> Task objective
Could you retype the lines below, starting at the line holding "Analyst: It is" and stopping at the line holding "# Substitutions in", inclusive? Copy them exactly and drop the images.
[Extracted material]
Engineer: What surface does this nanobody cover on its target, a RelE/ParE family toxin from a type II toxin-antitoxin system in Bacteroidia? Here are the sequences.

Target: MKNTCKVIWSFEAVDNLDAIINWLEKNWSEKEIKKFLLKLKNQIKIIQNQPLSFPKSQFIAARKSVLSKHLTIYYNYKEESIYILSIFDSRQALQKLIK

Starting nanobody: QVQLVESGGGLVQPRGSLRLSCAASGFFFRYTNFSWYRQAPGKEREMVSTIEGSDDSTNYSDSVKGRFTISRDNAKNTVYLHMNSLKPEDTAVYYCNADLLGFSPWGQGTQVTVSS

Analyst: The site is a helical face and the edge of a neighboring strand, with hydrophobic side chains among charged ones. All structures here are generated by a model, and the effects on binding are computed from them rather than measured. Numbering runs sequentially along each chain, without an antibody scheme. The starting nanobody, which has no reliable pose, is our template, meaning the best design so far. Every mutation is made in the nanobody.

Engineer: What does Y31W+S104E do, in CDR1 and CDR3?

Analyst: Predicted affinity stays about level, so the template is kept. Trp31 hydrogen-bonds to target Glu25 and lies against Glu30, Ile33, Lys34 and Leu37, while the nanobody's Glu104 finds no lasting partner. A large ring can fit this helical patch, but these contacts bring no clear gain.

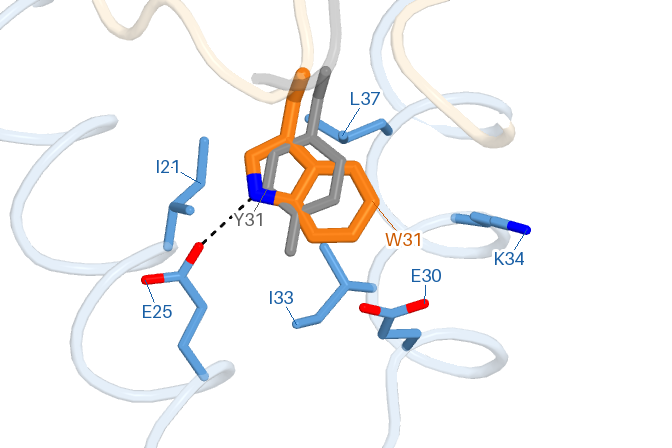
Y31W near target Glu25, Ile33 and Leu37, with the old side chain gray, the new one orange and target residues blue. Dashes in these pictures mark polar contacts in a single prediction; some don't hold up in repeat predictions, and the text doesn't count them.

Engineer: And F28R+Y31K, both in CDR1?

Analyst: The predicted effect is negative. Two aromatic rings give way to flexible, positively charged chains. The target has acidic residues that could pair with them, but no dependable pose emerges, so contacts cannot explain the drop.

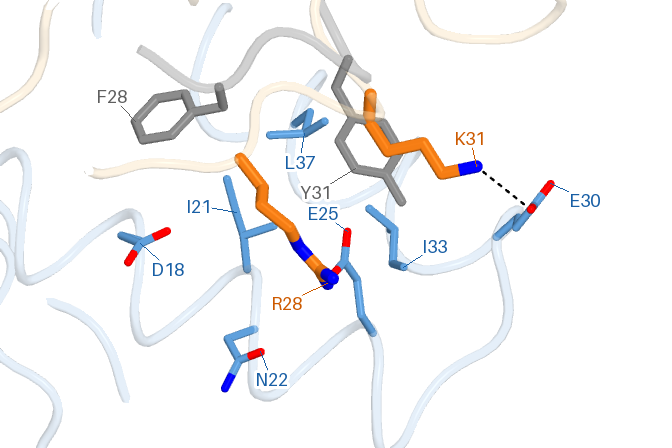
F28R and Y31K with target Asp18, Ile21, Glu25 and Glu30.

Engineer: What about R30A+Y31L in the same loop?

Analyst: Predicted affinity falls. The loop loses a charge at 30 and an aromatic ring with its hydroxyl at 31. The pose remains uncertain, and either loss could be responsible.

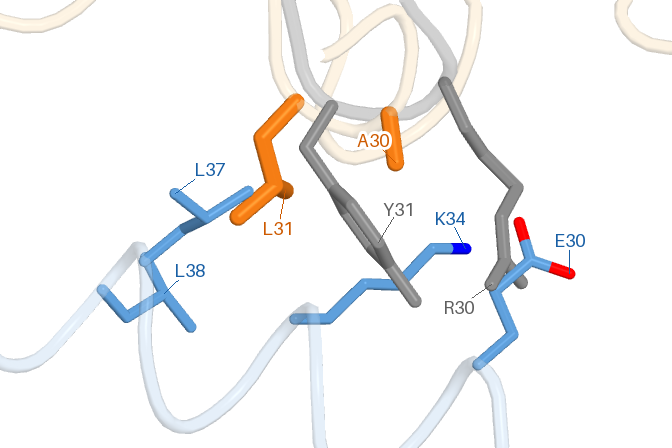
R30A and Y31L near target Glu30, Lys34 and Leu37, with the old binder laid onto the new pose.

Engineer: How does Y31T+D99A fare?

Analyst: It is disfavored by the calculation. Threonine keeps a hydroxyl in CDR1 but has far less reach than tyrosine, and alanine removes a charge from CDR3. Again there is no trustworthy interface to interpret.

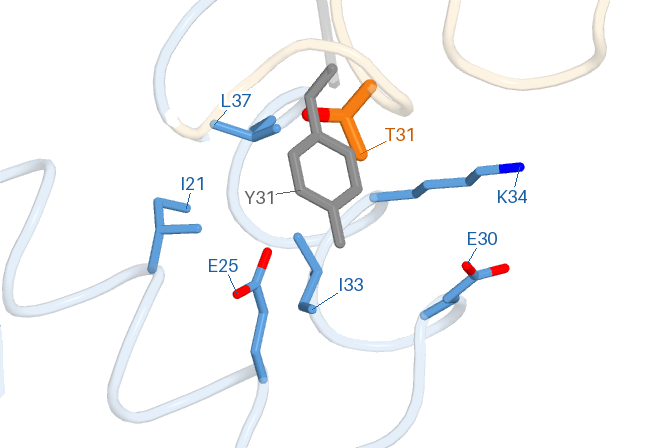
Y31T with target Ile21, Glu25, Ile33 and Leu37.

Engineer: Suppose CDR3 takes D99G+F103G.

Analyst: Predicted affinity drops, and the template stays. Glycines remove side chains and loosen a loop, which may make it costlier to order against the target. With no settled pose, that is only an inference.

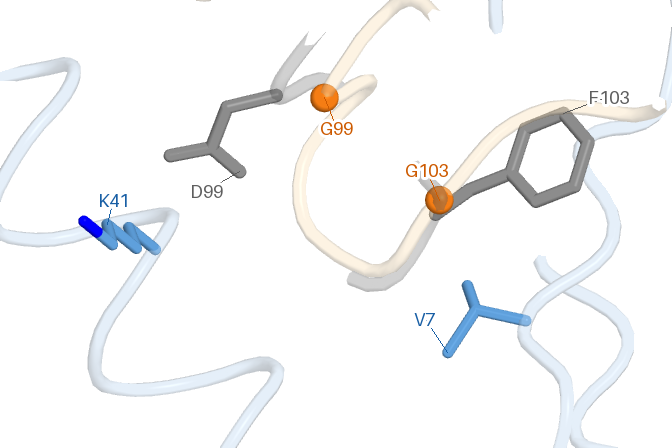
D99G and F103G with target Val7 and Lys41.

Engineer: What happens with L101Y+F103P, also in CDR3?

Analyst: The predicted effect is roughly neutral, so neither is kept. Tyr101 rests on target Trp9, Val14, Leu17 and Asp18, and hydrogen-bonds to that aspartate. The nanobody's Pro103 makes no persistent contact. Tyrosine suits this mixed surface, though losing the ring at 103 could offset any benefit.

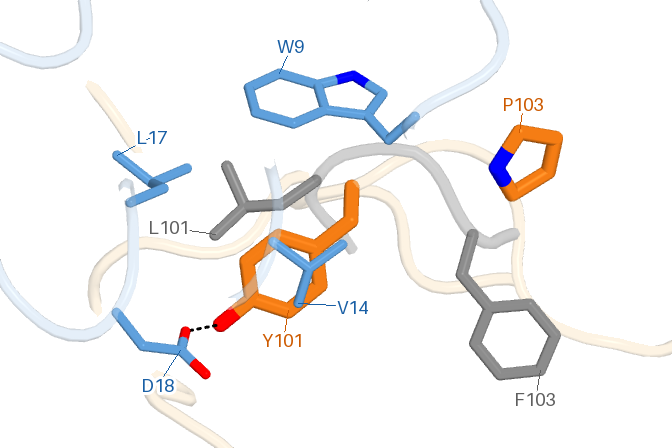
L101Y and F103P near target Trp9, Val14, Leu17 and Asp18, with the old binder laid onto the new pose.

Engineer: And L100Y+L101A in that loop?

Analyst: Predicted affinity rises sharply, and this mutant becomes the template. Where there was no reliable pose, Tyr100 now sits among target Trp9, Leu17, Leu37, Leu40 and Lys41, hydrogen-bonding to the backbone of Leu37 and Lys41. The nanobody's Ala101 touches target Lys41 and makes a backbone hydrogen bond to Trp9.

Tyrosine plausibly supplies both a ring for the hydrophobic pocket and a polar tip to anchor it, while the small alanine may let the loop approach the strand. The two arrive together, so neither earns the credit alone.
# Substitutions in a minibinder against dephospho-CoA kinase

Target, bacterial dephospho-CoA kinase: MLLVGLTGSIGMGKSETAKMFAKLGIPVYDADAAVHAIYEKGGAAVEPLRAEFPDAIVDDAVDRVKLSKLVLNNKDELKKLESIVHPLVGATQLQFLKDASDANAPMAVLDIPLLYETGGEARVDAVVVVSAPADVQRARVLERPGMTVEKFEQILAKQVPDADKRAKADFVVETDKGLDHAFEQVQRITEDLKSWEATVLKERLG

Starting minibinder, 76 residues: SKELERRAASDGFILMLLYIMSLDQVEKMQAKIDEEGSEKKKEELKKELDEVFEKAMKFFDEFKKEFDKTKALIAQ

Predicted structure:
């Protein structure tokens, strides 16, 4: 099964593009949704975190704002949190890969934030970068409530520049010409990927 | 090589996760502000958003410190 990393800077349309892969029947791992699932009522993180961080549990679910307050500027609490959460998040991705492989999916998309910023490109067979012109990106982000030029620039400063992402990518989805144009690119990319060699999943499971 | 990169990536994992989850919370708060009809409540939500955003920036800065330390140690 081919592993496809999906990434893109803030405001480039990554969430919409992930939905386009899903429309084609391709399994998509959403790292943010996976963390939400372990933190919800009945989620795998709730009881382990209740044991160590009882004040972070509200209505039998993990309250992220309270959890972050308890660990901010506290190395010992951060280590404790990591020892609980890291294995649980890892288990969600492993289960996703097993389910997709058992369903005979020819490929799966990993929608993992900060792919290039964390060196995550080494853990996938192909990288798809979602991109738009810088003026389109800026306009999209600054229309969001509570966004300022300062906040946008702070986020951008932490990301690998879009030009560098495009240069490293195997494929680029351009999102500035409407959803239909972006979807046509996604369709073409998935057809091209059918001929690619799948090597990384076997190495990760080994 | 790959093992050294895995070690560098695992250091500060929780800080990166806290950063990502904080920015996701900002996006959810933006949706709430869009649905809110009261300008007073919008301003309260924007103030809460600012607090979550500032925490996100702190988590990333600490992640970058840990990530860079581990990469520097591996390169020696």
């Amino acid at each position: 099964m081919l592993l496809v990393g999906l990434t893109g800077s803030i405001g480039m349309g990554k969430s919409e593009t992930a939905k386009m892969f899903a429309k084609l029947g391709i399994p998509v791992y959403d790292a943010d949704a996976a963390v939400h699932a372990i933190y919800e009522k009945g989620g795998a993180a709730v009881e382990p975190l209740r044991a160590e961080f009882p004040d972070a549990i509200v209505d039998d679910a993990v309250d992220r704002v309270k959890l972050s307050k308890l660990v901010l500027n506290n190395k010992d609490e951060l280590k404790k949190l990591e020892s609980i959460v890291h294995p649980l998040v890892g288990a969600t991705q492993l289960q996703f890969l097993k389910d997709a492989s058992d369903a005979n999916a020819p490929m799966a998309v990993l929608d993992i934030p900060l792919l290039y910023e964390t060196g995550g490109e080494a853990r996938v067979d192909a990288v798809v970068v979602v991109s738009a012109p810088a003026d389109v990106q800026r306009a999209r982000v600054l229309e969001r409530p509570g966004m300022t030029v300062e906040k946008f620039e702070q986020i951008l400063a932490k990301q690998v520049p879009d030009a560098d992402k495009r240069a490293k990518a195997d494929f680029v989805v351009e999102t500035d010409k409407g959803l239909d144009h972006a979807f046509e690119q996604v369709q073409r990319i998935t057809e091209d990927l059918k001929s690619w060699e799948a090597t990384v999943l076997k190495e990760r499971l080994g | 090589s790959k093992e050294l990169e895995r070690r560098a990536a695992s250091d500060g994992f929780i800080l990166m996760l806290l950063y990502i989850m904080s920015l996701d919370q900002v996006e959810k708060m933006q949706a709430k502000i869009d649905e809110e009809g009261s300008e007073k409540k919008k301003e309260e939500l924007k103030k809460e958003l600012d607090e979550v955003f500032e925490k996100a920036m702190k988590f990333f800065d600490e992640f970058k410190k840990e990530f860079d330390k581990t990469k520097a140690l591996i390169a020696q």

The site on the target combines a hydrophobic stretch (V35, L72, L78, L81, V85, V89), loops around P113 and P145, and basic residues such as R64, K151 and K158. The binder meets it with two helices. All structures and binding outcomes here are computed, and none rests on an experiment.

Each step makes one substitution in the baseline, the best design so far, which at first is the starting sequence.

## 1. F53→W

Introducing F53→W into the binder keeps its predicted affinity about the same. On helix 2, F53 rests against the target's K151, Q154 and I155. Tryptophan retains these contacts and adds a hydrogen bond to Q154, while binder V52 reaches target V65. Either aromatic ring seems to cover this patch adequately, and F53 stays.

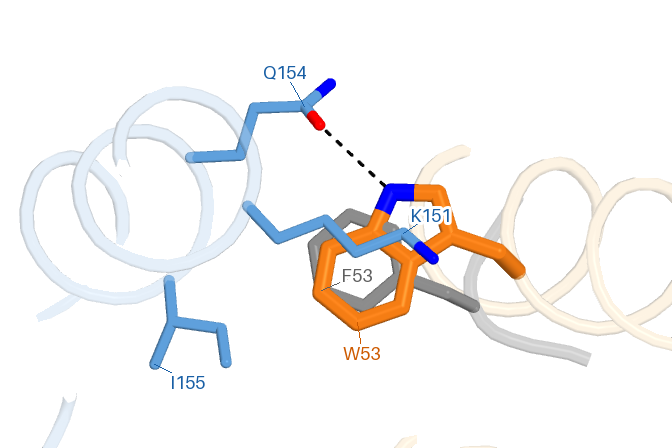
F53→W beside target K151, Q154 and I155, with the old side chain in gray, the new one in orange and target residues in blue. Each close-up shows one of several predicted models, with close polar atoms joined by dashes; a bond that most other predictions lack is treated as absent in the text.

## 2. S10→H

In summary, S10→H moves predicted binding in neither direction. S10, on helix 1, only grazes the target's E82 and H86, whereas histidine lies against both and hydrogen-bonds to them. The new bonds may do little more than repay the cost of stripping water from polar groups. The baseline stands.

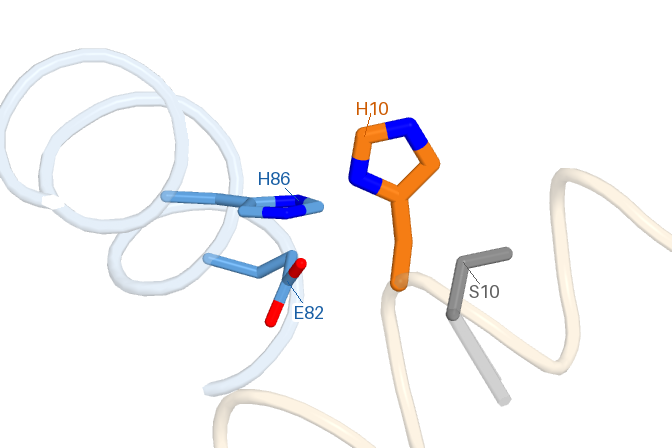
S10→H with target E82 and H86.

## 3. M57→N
[/Extracted material]
> Final answer
Analyst: It is disfavored by the calculation. Threonine keeps a hydroxyl in CDR1 but has far less reach than tyrosine, and alanine removes a charge from CDR3. Again there is no trustworthy interface to interpret.

Y31T with target Ile21, Glu25, Ile33 and Leu37.

Engineer: Suppose CDR3 takes D99G+F103G.

Analyst: Predicted affinity drops, and the template stays. Glycines remove side chains and loosen a loop, which may make it costlier to order against the target. With no settled pose, that is only an inference.

D99G and F103G with target Val7 and Lys41.

Engineer: What happens with L101Y+F103P, also in CDR3?

Analyst: The predicted effect is roughly neutral, so neither is kept. Tyr101 rests on target Trp9, Val14, Leu17 and Asp18, and hydrogen-bonds to that aspartate. The nanobody's Pro103 makes no persistent contact. Tyrosine suits this mixed surface, though losing the ring at 103 could offset any benefit.

L101Y and F103P near target Trp9, Val14, Leu17 and Asp18, with the old binder laid onto the new pose.

Engineer: And L100Y+L101A in that loop?

Analyst: Predicted affinity rises sharply, and this mutant becomes the template. Where there was no reliable pose, Tyr100 now sits among target Trp9, Leu17, Leu37, Leu40 and Lys41, hydrogen-bonding to the backbone of Leu37 and Lys41. The nanobody's Ala101 touches target Lys41 and makes a backbone hydrogen bond to Trp9.

Tyrosine plausibly supplies both a ring for the hydrophobic pocket and a polar tip to anchor it, while the small alanine may let the loop approach the strand. The two arrive together, so neither earns the credit alone.
# Substitutions in a minibinder against dephospho-CoA kinase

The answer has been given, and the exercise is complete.